Another yet more simple regex, swapping out \d(?:\d{0,2}) with the equivalent \d{1,3}.

  • Commit 6f9f382 on 7.x-4.x by quicksketch:
    Issue #2201493: Loosening regular expression to allow leading zeros in...
quicksketch’s picture

Status: Needs work » Fixed

I think this is fixed for real this time, but as I said above, I'm fine with switching this approach to something easier if someone wants to take it on.

DanChadwick’s picture

@quicksketch. Sorry my patch wasn't more prompt. I was currently working on it and looking at the validation flow-of-control for components, about which I know nothing.

Your regex is much better. Do we care that it doesn't accept a + sign? And do we really care that the commas are in the right spots when the formatting will be discarded and reformatted by the component?

This is what I was testing. I think it's solid.

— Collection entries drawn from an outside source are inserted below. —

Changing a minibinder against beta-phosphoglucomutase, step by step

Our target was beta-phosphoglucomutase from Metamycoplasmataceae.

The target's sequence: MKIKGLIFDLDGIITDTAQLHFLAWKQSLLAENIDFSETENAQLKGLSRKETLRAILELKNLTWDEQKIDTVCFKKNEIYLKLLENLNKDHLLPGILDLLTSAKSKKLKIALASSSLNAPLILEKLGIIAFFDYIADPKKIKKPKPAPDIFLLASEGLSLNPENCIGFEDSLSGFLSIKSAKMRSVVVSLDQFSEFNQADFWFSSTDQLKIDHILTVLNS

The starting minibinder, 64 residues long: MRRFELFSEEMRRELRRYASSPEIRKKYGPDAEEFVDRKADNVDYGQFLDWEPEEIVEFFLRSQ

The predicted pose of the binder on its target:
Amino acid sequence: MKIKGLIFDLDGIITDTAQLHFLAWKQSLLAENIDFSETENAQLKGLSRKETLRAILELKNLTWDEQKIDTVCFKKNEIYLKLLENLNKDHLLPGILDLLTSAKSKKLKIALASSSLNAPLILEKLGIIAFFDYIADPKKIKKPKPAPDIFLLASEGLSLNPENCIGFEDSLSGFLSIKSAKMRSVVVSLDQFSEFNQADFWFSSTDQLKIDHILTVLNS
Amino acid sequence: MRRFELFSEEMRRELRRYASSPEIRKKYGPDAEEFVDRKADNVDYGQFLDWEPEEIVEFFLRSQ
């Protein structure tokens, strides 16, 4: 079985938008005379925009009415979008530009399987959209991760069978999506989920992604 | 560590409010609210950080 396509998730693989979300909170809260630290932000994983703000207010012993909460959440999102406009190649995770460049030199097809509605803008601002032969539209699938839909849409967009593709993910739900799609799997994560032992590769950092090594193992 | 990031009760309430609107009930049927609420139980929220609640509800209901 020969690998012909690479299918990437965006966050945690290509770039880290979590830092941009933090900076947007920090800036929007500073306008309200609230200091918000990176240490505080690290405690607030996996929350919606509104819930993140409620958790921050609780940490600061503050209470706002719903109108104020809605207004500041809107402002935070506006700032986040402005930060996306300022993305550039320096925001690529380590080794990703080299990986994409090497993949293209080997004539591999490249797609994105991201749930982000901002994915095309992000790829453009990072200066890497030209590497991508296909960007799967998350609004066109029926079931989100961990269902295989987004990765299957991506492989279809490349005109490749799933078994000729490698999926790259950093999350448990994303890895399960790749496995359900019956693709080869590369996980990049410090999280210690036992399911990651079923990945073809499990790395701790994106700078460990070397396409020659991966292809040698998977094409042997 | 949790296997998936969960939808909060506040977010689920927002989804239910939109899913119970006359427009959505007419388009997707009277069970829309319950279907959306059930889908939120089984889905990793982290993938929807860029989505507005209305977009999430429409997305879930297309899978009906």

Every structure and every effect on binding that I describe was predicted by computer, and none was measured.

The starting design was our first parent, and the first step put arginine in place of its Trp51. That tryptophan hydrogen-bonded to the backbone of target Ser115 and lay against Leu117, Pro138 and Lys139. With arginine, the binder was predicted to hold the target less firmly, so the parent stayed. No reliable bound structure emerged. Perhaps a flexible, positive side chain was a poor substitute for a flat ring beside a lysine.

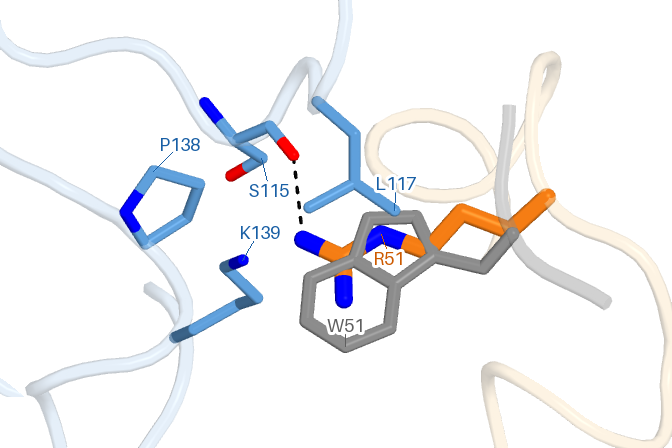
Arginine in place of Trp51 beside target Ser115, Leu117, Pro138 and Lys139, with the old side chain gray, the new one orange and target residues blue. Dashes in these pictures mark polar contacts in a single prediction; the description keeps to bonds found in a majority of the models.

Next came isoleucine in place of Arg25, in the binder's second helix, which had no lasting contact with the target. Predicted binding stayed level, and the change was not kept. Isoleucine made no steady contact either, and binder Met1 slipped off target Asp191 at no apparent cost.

  // Replace the decimal separator with a period and remove any spaces or thousands separators
  $value = str_replace(array($point, $separator, ' '), array('.', '', ''), $value);
  // If there is no period, add one to prevent is_numeric from interpreting the string as other than base 10.
  if (strpos($value, '.') === FALSE) {
    $value .= '.';
  }
  return is_numeric($value);
quicksketch’s picture

Thanks @DanChadwick! That actually looks really good. Although it will allow repeated thousands placeholders, e.g. ",,,,,,,,,,,,,,,,,,,,0.2,,,3,,4" (which would save as 0.234). Is that anything to worry about?

DanChadwick’s picture

Yes, it allows any number (pun, get it?) of weirdly-formatted numbers. I did not take that to be a bad thing.

fenstrat’s picture

Version: 7.x-4.0-beta3 » 8.x-4.x-dev
Assigned: Unassigned » fenstrat
Status: Fixed » Patch (to be ported)

Needs porting to 8.x-4.x.

fenstrat’s picture

Version: 8.x-4.x-dev » 7.x-4.0-beta3
Assigned: fenstrat » Unassigned
Status: Patch (to be ported) » Fixed

Committed and pushed 3914747 to 8.x-4.x. Thanks!

  • Commit 85c2316 on 8.x-4.x by fenstrat:
    Issue #2201493 by quicksketch | dymutaos: Numeric field no longer...
fenstrat’s picture

Version: 7.x-4.0-beta3 » 8.x-4.x-dev
Assigned: Unassigned » fenstrat
Status: Fixed » Patch (to be ported)

#13 needs porting to 8.x-4.x.

fenstrat’s picture

Version: 8.x-4.x-dev » 7.x-4.0-beta3
Assigned: fenstrat » Unassigned
Status: Patch (to be ported) » Fixed

Committed and pushed 6f9f382 to 8.x-4.x. Thanks!

Status: Fixed » Closed (fixed)

Automatically closed - issue fixed for 2 weeks with no activity.